Now it's important to mention a few details that will make potential buyers better understand what life with the Cruiser would be like. 

Stuff We Liked

  • Glove compartment door doesn't wack you in the knee when you open it.

  • Glove compartment has a holder for pen and tire pressure gauge.

  • Front and rear doors open wide for easy entry/exit.

  • Four speed automatic has decent shift programming.

  • Theater dimming interior lights add a flair of luxury.

  • Express down feature for both front windows.

  • Rigid uni-body structure provides for excellent ride quality

  • Overall interior and exterior fit and finish are good

  • Power height adjustable drivers seat (although some complained it pitched them forward).

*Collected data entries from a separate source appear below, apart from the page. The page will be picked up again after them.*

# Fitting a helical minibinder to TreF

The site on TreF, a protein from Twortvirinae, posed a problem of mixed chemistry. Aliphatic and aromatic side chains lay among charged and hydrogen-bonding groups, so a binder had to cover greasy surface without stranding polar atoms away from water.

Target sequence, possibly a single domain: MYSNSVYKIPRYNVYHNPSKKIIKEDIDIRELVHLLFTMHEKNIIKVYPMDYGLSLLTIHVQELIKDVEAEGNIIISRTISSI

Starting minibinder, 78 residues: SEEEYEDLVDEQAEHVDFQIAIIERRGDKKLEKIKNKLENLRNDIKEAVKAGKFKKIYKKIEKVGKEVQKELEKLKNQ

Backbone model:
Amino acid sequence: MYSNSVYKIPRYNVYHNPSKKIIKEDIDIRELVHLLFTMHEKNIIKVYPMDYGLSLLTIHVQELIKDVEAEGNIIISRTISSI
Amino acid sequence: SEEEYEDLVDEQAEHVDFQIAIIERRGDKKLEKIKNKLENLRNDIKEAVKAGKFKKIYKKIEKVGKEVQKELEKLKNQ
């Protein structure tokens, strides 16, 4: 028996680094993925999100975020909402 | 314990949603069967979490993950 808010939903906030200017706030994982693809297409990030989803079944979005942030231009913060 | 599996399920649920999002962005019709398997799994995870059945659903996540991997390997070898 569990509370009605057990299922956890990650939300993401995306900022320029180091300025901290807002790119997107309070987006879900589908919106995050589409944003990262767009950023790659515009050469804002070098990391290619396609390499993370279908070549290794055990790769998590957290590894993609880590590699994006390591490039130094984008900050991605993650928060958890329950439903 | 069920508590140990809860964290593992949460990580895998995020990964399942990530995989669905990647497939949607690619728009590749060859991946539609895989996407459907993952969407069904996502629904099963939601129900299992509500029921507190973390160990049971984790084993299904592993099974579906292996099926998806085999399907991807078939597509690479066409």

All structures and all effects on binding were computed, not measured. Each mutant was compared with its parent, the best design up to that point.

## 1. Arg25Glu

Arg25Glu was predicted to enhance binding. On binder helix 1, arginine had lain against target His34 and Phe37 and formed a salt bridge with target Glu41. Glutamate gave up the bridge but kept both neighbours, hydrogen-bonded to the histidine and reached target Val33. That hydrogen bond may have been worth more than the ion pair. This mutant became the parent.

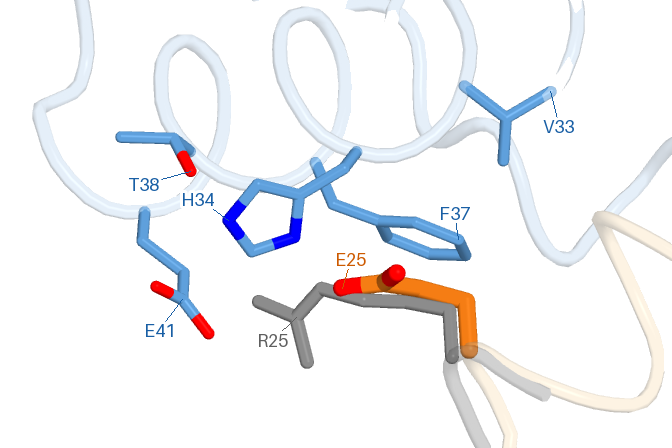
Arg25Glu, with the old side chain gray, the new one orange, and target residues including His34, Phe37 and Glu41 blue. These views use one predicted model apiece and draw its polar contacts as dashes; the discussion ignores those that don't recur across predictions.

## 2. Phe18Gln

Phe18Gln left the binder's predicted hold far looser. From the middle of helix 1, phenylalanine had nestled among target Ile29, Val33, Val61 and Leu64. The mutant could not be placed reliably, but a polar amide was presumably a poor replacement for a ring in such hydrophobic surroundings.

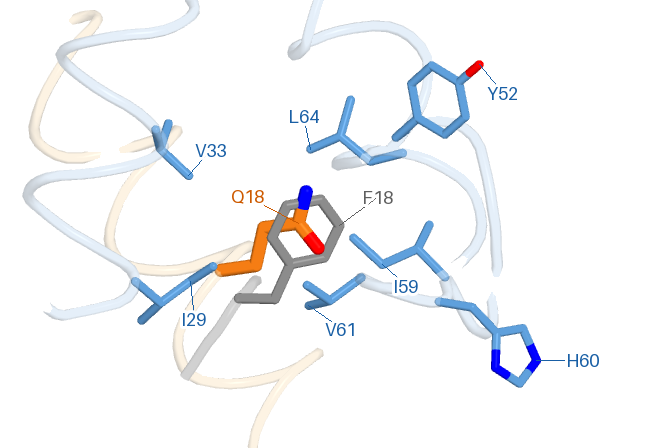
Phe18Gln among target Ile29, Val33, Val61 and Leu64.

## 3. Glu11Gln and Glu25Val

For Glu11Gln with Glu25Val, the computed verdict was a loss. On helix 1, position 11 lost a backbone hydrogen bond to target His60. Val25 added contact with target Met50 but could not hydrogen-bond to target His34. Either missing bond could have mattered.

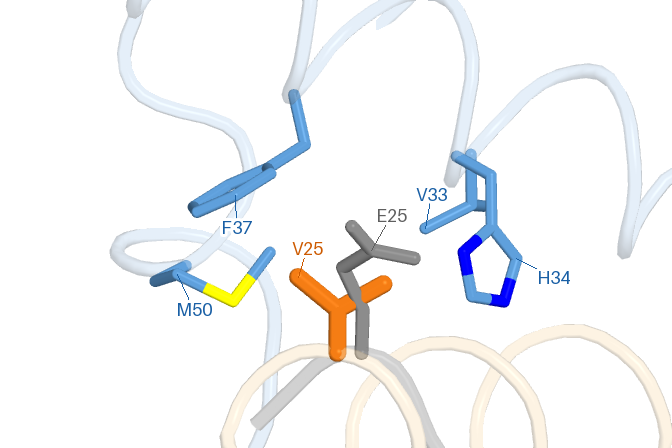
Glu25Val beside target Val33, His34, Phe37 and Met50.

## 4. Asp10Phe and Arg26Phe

  • Versatility of the interior.

  • Outside temp and direction indicator (not on base models).

  • Isolation of road noise. 

  • One touch operation of power moonroof (not on base models)

  • Tie-downs located around the interior for securing things like mountain bikes. 

  • Adjustable rear shelf and 12volt power outlet.

  • Base price of $16,000, fully loaded price of $20,995 (way cool car for the money).

  • Watts Linkage on rear suspension provides for good handling.

  • Front and side air bags

  • At 3200 Lbs the vehicle feels heavy and solid on the road

  • EPA 20mpg city and 25mpg highway (although we never managed the 25hwy).

Stuff We Didn't Like

  • 2.4 litre Engine 150HP@ 5600 RPM's 162lb-ft@ 4000 RPM's (looks ok on paper but is just adequate in execution. Engine is also too noisy for our liking).

  • Front passenger seat needs an armrest.

  • Dark tinted rear windows help control interior temperature and look cool but make seeing out at night difficult.

  • Shorter drivers complained about their right knee hitting the center dash pod at times. 

  • Not enough engine compartment space to accommodate a V-6.

Overall Impression
The folks at Chrysler are to be commended for building such an intriguing vehicle at the price they are offering it. We don't expect many will be disappointed with their purchase if they decide to buy the PT Cruiser. As we were standing there one last time with the hood of the cruiser propped open someone wondered if the V-Tech drivetrain would fit, Hmmm.